State lawmakers authorized red light cameras in the 2010 Mark Wandall Traffic Safety Act with the intention of improving public safety. Soon, state and local governments began to earn millions more in yearly revenue.

A 2015 legislative analysis found red light cameras net around $128 million in revenue every year. The red-light camera tickets are $158 and the town gets $75 from each ticket.

“Revenue generation becomes compelling for a town of about 9,000 people,” said Thomas Kalil, who spoke at the meeting. “It does kind of remind me of Waldo and those other small towns in that it’s a money grab without really increasing safety.”

Other speakers said the Wandall Act itself elevates video evidence to irrefutable testimony of a civil infraction while disregarding the citizens’ own testimony, which stacks the deck in the state’s favor.

Following public comment, where nearly all speakers opposed the red light cameras, the council appeared open to nixing the contract.

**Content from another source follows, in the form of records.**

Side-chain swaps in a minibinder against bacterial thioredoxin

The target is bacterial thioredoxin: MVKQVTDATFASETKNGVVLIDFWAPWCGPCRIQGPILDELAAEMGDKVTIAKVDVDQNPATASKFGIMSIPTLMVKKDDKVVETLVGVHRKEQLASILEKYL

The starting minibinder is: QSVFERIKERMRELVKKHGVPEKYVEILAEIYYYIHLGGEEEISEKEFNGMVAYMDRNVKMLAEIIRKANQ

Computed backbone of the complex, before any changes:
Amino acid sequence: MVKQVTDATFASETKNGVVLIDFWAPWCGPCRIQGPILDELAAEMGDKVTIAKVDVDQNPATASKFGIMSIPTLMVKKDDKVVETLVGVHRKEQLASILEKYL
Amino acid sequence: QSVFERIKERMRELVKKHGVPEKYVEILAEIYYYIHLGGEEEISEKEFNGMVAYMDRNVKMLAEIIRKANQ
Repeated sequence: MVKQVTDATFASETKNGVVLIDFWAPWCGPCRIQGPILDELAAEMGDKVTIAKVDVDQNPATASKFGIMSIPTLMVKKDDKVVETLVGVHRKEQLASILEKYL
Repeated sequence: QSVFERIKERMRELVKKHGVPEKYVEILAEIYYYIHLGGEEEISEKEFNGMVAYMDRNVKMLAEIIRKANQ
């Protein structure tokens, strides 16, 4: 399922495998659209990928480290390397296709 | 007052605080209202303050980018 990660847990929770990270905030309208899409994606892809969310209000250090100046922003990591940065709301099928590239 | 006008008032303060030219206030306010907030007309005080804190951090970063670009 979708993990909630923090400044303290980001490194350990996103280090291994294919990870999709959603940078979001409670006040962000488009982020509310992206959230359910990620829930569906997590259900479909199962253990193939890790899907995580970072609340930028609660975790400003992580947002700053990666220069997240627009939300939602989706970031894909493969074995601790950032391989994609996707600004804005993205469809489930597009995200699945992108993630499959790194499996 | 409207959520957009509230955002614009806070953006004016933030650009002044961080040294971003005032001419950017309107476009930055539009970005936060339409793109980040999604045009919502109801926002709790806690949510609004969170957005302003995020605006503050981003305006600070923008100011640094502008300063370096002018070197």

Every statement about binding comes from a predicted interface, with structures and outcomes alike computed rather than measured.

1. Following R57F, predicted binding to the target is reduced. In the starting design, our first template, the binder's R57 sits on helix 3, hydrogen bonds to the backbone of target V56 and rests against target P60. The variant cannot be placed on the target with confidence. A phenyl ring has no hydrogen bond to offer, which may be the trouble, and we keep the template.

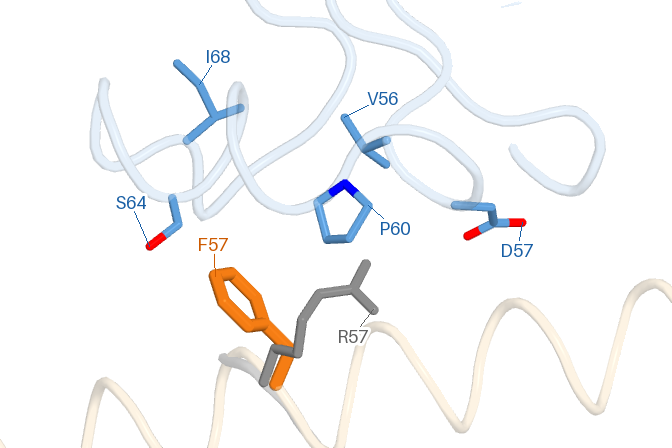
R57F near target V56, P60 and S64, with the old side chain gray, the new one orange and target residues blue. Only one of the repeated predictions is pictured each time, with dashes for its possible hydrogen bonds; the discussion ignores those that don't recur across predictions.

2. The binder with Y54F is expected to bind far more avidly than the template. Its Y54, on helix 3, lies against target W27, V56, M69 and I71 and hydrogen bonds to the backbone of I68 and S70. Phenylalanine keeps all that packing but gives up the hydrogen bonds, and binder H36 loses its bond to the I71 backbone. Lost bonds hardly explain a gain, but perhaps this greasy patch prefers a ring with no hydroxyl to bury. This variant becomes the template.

Council member Scott Land, the most vocal critic of the cameras, motioned to end the contract and not seek new contracts. The motion failed 1-4.

“I think one of the things we’ve seen is the initial reduction of red light camera violators,” said Goble. “I think it has changed the way people drive.”

Before the program started in April 2013, Goble’s department wrote 1,200 tickets a month. He said now the town writes about 700. He added that policing red light infractions is difficult in the town because of the intense traffic along the town’s main thoroughfares, Park and Kingsley Avenues.

Approximately 75,000 motorists traverse the town per day, drivers who, according to Goble, are safer with the red light cameras in place.

“The easy answer to say get rid of them, they’re a lot of work,” Goble said. “But the honest answer is I think they change the way people drive. I think they drive safer in the Town of Orange Park and I think they are a benefit to the town residents and the Town of Orange Park.”